So much data saying Melt (DMI, Arctic anomaly, Fram export, destruction of  sea ice sheets integrity from multiple observations  etc. etc.). And yet jaxa sea ice decline remains at a glacial pace, and sea ice volume not declining yet.
And still at least 2 weeks before getting April PIOMAS  update. Am I the only one in confusion ?
I think the answer is dispersion, GC.  Less ice, spread more thinly.

AKA -- Winter Storms.
Does it make a difference if you just look at the main Arctic Basin?
Are there any charts that try to gauge thickness or volume for just the main Arctic Basin?

Here, below, I have taken out the thickest ice (4-5m) that clings, or is pushed against land mass. Some of that thick ice would probably still be there, even if the Arctic ever opens up in summer, as some say it will some day. And I also deleted most of the ice that forms in all the channels between islands.

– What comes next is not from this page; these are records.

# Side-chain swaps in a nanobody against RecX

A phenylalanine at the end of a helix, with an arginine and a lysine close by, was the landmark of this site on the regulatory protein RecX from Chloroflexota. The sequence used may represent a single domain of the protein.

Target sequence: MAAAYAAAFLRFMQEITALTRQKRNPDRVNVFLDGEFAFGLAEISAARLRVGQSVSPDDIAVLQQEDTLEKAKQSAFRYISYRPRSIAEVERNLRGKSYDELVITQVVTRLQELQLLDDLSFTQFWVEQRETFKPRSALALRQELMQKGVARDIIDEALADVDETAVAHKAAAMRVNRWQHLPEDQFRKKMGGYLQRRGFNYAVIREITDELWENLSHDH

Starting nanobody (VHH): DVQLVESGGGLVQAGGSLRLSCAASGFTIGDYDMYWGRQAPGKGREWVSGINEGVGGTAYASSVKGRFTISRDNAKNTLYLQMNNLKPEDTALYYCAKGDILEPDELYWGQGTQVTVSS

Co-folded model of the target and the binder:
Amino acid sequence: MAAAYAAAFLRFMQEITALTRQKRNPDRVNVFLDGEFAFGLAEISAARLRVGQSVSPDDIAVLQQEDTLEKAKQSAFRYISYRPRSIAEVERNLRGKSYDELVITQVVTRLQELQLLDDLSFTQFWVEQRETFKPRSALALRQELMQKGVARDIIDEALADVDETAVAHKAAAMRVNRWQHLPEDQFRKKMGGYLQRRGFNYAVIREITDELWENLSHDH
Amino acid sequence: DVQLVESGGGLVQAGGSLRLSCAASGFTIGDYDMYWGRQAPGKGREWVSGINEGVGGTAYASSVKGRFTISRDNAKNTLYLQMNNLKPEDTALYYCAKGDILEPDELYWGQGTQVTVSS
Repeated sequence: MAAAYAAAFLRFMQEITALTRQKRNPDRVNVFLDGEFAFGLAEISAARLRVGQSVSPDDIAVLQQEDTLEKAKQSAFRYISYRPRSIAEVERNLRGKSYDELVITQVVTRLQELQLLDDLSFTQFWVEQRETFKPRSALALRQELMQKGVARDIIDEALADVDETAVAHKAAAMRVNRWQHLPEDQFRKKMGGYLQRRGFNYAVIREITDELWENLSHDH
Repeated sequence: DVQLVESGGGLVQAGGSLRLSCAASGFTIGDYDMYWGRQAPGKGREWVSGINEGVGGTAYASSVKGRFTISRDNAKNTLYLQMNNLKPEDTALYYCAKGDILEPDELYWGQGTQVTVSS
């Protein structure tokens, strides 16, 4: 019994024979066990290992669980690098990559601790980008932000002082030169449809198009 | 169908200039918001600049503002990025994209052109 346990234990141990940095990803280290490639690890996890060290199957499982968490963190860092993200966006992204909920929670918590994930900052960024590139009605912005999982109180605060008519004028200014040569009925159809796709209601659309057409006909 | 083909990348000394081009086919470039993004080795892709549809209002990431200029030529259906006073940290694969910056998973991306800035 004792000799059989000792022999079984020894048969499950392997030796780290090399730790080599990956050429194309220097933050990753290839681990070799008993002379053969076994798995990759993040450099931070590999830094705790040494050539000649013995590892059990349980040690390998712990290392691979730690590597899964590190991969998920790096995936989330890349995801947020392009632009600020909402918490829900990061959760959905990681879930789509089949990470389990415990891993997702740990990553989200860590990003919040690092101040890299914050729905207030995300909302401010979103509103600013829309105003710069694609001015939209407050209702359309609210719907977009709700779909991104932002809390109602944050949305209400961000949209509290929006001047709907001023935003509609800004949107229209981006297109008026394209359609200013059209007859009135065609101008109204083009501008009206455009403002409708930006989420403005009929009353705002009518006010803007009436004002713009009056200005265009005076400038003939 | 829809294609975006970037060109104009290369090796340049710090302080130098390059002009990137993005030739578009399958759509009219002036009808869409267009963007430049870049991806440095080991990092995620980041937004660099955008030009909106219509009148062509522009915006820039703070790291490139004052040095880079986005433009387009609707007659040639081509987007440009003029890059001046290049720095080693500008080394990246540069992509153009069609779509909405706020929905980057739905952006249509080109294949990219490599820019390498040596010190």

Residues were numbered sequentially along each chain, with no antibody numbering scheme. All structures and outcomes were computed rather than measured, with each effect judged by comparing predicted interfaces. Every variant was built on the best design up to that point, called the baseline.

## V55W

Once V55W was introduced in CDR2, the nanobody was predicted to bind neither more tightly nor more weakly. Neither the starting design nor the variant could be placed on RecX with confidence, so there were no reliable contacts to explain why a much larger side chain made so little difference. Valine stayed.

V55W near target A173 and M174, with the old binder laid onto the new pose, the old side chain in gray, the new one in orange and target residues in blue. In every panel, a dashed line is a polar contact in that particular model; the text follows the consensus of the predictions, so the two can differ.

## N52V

A lot of that ice in channels, and the ice packed up against the land mass, could still be there even if the central Arctic Basin eventually starts to break up. So this may be a more realistic comparison, reguarding the major icepack, and reguarding what is essentially going on, that counts the most in assessing the state of the central icepack.

On the left 21 April 2012, and on the right 20 April 2017.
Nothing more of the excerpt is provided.